Source material:
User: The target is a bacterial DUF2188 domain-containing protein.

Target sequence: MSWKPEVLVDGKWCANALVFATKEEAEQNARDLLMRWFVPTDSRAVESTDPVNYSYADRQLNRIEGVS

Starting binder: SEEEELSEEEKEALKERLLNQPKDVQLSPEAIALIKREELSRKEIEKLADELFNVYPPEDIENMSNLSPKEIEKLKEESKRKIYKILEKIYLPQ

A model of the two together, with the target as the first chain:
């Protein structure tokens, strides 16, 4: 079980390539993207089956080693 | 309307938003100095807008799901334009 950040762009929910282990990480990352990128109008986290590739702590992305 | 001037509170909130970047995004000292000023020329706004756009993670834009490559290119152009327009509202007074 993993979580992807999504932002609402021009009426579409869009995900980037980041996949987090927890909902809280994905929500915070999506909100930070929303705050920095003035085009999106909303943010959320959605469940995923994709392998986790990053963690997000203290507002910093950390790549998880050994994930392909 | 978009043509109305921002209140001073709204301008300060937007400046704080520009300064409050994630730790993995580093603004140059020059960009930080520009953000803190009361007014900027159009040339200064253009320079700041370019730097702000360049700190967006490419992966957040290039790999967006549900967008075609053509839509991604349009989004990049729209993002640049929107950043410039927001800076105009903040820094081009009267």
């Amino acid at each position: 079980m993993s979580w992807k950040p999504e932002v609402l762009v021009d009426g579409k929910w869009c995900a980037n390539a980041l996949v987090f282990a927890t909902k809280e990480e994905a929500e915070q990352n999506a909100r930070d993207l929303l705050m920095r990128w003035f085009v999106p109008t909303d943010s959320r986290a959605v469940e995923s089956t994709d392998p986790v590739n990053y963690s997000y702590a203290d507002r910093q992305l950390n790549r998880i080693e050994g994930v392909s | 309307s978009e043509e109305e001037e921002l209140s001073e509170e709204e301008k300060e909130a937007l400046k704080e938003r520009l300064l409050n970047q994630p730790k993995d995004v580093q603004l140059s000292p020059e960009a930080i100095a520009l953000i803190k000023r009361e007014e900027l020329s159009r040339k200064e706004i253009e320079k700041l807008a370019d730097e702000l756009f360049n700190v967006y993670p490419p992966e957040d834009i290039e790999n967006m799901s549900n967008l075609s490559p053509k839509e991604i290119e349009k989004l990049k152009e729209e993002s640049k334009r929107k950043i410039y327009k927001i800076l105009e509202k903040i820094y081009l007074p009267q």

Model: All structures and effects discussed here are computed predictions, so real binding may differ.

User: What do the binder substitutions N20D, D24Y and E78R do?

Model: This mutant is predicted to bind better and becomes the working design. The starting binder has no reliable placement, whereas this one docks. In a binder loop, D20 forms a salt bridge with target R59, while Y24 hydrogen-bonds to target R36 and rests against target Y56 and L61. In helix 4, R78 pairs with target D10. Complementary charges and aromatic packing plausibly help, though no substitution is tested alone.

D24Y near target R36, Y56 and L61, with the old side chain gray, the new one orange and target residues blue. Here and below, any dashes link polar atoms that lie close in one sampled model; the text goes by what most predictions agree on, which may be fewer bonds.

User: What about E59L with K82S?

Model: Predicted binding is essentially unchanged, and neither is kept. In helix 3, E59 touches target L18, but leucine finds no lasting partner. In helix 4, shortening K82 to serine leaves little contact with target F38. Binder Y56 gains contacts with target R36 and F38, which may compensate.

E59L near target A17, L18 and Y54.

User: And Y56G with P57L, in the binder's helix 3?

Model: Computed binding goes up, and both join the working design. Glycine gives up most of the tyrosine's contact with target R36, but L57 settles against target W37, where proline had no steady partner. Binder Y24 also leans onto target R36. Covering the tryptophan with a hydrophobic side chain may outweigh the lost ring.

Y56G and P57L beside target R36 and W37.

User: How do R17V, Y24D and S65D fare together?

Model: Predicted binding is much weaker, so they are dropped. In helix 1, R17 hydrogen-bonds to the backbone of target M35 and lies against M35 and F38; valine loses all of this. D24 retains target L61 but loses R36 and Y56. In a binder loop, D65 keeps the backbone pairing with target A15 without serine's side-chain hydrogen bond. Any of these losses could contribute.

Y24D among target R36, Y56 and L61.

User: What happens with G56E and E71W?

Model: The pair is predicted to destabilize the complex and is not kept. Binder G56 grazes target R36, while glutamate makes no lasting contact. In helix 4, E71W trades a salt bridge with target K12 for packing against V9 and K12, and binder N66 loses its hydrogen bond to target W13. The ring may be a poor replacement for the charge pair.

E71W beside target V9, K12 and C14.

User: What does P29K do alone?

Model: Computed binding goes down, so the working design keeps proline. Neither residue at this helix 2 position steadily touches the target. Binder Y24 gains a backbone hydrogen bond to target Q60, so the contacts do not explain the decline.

Work required:
Everything from the line containing "D24Y near target" through the line containing "User: What about E59L with K82S?" in the material above should be retyped exactly, both ends included, and nothing more.

Answer box:
D24Y near target R36, Y56 and L61, with the old side chain gray, the new one orange and target residues blue. Here and below, any dashes link polar atoms that lie close in one sampled model; the text goes by what most predictions agree on, which may be fewer bonds.

User: What about E59L with K82S?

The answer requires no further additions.